Source data

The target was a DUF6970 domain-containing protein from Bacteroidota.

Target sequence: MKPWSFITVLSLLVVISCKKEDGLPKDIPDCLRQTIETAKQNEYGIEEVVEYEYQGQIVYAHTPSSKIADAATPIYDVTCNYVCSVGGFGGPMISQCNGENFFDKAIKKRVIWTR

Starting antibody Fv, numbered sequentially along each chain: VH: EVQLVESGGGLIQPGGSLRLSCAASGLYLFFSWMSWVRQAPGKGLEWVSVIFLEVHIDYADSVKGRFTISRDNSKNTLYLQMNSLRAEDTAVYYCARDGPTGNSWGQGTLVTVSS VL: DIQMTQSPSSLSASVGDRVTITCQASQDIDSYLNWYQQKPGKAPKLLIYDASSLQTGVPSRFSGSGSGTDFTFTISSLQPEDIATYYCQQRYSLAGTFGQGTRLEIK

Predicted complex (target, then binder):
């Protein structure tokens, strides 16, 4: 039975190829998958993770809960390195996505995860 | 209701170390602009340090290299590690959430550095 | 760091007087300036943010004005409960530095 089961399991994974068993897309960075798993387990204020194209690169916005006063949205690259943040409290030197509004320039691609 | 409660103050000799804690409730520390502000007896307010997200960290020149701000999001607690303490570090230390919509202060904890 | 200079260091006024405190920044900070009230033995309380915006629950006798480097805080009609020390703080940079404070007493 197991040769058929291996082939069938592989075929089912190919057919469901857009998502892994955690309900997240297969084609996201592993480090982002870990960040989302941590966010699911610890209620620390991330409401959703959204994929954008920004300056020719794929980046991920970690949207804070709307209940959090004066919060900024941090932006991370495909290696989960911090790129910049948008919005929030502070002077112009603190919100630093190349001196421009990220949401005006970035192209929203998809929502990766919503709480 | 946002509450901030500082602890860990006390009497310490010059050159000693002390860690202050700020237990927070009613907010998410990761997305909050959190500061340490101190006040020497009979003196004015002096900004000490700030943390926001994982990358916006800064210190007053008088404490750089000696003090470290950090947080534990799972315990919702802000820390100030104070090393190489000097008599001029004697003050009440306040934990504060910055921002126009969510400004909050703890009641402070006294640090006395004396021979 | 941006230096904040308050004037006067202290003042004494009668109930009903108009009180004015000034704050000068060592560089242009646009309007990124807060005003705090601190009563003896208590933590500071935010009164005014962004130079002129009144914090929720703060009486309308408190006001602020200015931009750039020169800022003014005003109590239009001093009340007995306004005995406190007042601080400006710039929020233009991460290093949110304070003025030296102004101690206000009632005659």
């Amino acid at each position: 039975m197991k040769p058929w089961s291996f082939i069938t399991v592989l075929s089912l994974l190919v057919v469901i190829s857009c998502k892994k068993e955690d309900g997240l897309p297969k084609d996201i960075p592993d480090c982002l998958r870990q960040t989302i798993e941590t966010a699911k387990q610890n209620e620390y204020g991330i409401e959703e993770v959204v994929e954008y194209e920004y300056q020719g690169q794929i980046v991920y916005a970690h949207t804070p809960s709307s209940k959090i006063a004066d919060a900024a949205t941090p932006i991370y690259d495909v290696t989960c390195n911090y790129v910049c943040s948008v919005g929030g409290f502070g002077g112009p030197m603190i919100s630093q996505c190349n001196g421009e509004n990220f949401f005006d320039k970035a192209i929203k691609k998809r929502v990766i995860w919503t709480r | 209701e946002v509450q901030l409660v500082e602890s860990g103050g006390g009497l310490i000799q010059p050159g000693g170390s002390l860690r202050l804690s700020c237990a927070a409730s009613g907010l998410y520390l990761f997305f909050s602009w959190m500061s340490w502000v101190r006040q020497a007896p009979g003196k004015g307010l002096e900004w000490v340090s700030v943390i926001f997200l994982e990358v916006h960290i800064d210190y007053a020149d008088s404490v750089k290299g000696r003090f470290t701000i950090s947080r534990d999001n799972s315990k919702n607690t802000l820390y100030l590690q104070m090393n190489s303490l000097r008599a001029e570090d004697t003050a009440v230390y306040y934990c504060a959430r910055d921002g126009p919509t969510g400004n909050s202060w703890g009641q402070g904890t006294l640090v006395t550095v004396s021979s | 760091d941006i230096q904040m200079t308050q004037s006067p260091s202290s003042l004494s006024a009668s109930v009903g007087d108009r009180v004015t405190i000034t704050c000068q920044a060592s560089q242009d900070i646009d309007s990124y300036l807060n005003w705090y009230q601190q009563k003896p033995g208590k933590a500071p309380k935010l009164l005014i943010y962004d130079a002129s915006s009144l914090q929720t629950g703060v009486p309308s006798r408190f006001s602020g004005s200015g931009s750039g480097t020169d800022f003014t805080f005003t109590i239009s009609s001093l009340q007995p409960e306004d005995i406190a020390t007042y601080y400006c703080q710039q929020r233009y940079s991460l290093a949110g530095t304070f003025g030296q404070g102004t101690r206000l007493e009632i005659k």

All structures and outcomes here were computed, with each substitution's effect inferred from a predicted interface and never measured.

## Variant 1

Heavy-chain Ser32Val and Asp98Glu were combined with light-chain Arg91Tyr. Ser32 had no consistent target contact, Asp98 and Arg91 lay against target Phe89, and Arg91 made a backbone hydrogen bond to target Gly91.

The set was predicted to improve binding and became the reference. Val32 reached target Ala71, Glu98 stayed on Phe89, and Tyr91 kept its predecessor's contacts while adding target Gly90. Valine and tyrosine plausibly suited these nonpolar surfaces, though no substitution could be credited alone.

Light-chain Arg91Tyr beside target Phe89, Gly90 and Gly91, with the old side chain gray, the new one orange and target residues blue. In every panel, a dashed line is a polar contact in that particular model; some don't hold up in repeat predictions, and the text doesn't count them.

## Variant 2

Work to be completed: If a line in the entries above contains "from", report it.

Exercise solution:
The target was a DUF6970 domain-containing protein from Bacteroidota.
All structures and outcomes here were computed, with each substitution's effect inferred from a predicted interface and never measured.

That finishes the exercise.